We also recognize that there will be more mergers. If a church is considering a merger, we are hoping that before they get too far down that road they would reach out to Start & Strengthen Churches or their conference for resources and questions to consider. Sometimes a merger is best for the health of the church, sometimes it’s a last-ditch effort, and sometimes that goes awry. Many people are familiar with our vitality work and with church planting, but they’re not aware of our resources around the end of the life cycle of a church. There’s a way to do that well, and it’s not just about money. It’s not just about emotions. Spiritually, how do we end well?
What encouragement would you offer to churches today?
ALEX: Jesus is still building his church. The gates of hell will not prevail against it—and certainly Covid-19 won’t. I believe this is a time of suffering and sacrifice for leaders—it’s a refiner’s fire. I don’t know if that’s encouraging! But I believe the Lord is calling his church to look more like him.
MARY: There’s a quote I’ve lived by my entire ordained career: When nothing is certain, anything is possible. That definitely is Covid-19.
PAUL: God is at work. God continues to call people to follow him. God continues the work of Jesus to redeem all of creation. God’s work has not stopped—it’s unabated!
We are part of a bigger picture, a bigger story. We have a particular part of the kingdom to which the Covenant has been called to tend. But we have to hold it with open hands. We might lose a certain percentage of churches, and they represent actual people with pastors who might lose their jobs. I’ve closed a number of ministries, and that’s hard work. When you think your soul is fit to burst, it stretches you further. That’s something for all of us as leaders and pastors—our soul is being stretched. Sometimes that stretching feels like it’s causing damage, but the truth is, the Lord is engaging the soul of our church and the soul of our leaders—but it’s not without pain.

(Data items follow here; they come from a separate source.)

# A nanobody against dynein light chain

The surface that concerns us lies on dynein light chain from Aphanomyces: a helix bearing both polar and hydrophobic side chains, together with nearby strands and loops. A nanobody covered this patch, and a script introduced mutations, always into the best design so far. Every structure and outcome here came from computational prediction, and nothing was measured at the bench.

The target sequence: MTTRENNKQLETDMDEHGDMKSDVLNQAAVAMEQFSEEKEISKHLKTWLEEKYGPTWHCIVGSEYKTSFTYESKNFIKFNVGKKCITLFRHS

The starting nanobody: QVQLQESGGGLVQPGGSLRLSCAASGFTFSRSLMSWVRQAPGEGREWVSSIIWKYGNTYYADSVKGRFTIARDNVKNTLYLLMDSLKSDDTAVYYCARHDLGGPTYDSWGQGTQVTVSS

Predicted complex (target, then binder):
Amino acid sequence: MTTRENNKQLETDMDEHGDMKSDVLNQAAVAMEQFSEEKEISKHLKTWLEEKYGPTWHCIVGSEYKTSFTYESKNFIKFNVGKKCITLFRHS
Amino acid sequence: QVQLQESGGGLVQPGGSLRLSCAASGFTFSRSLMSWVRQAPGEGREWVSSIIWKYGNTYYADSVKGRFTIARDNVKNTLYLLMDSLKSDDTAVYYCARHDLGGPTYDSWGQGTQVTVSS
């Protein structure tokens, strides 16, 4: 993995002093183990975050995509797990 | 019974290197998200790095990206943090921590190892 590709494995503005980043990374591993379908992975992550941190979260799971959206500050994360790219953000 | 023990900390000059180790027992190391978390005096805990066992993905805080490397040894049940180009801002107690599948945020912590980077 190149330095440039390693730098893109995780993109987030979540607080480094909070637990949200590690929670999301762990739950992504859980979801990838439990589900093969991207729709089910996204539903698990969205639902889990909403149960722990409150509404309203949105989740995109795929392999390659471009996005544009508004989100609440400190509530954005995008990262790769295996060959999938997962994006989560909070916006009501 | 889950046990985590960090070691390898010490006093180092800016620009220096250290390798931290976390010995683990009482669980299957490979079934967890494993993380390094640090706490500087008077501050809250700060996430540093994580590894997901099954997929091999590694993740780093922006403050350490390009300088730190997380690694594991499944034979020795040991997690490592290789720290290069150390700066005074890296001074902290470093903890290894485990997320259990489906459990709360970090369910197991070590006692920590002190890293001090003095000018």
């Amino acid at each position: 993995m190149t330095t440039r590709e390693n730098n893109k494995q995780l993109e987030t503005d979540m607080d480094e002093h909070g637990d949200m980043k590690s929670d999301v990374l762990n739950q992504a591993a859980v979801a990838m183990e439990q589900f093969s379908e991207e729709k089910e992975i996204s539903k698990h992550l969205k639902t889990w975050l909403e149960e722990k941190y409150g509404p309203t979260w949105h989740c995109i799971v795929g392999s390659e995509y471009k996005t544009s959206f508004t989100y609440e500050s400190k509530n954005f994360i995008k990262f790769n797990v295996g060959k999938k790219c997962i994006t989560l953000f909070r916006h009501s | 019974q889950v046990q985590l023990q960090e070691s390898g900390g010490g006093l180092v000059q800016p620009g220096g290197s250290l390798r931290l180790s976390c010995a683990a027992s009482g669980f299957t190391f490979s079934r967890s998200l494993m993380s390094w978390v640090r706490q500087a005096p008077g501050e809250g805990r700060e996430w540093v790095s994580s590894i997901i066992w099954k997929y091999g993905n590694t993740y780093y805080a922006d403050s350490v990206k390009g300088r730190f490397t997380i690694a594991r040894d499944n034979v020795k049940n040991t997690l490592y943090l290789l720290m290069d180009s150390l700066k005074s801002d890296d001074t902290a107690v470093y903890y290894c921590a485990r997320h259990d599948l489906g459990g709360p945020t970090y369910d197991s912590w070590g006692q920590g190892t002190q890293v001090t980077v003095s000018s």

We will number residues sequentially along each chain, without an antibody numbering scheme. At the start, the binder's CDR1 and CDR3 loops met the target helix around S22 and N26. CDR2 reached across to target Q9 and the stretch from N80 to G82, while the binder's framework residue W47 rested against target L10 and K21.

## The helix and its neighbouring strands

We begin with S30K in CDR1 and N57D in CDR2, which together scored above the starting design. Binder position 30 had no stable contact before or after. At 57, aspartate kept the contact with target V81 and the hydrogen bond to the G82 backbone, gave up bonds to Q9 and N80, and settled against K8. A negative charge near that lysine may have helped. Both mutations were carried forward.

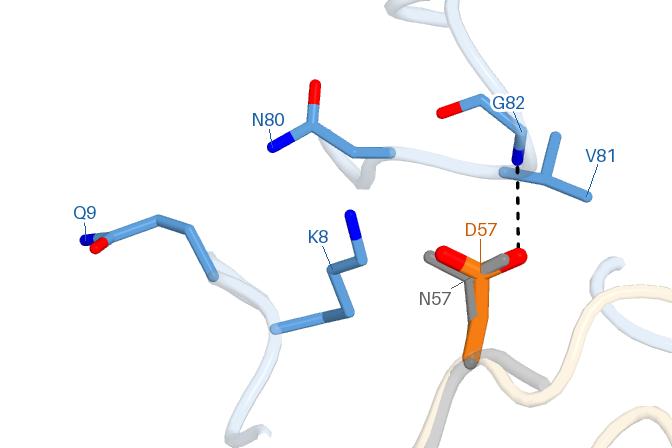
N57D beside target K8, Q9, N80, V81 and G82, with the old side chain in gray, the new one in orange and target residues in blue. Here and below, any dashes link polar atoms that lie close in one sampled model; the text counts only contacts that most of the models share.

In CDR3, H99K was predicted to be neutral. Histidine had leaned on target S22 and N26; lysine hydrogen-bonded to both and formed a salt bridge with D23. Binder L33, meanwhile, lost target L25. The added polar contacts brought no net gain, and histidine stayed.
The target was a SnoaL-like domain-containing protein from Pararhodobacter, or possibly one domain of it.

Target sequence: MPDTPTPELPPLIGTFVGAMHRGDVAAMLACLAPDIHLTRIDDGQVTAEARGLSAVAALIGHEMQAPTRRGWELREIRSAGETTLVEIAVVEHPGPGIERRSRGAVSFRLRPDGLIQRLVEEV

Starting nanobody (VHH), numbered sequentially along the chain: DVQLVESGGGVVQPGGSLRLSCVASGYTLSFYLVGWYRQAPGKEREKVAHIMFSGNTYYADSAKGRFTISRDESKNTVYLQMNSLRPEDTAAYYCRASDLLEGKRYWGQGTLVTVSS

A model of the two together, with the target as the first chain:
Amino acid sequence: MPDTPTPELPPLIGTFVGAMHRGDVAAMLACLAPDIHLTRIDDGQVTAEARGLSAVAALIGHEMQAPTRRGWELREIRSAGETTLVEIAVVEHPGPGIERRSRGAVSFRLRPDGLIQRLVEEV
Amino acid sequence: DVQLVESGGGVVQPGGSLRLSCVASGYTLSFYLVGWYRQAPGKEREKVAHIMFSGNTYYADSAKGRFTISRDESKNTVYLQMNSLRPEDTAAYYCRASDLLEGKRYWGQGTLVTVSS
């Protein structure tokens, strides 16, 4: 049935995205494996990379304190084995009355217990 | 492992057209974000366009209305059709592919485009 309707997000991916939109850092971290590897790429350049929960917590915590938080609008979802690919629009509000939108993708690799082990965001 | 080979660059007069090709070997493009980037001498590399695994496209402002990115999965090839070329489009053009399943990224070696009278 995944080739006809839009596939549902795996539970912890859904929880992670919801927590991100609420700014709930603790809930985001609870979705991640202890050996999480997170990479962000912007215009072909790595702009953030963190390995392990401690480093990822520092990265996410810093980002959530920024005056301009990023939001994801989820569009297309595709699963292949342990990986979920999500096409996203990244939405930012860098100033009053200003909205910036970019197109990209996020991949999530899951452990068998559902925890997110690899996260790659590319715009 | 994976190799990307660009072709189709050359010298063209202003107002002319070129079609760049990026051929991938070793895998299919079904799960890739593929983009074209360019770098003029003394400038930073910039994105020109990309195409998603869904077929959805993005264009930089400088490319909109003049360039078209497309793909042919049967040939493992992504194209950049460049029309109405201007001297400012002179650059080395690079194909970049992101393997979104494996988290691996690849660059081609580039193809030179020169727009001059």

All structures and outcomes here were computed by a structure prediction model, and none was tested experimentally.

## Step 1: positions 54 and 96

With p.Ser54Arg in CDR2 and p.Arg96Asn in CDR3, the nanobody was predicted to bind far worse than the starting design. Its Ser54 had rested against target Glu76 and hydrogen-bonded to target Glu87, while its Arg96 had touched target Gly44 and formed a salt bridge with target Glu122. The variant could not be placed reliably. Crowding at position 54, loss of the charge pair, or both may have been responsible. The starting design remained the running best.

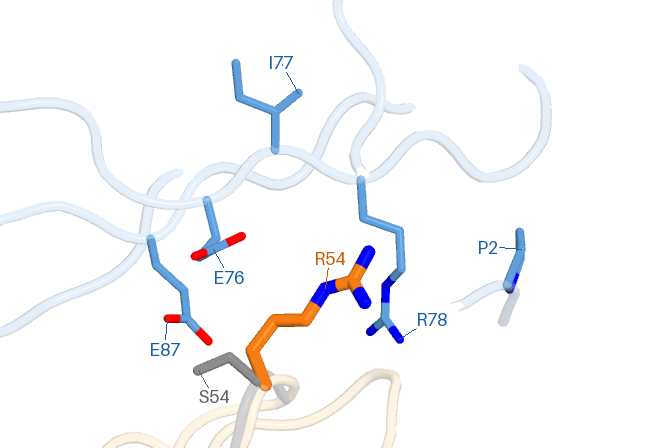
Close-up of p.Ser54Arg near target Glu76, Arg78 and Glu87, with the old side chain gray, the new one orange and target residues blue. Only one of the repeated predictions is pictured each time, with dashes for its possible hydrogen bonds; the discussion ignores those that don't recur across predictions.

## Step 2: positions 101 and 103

The mission is unchanged, but our methods are being severely challenged. I would also say that the church belongs to the Lord. We can get anxious wondering, what’s going to happen to the Covenant? What’s going to happen to my congregation? The long and short of it is, over the last 2,000 years, we have seen the church universal continue to grow as local congregations come and go. The church overall is the Lord’s responsibility, brought into being by the will of God as expressed through the Holy Spirit on the day of Pentecost. The church will not cease to exist until it is the will of God that it no longer exist, which we understand to be when Jesus comes back and receives us to himself.
Like many churches in this season, Amanda Olson, pastor of Grace Covenant Church in Chicago, pre-records some of her sermons, and small groups watch them together online or in person. Once a month they share “Zoomunion,” and some weeks they gather in small groups as mission friends, “going back to our roots,” she says. Even after coronavirus restrictions are lifted, they do not plan to gather in their space every week to worship.
“At Grace we have been having the hard conversation for a few years, going back to the refrain that the church in our society is no longer deemed relevant. One of my catch phrases has been that we need to do church less and be the church more. I’m guilty of this—I’ve spent so much time doing church. Now at Grace we have developed a four-week rhythm: worship, care and connection, Christian formation, and outreach and engagement. We need all four of these aspects. Our goal is to form the Whole church.”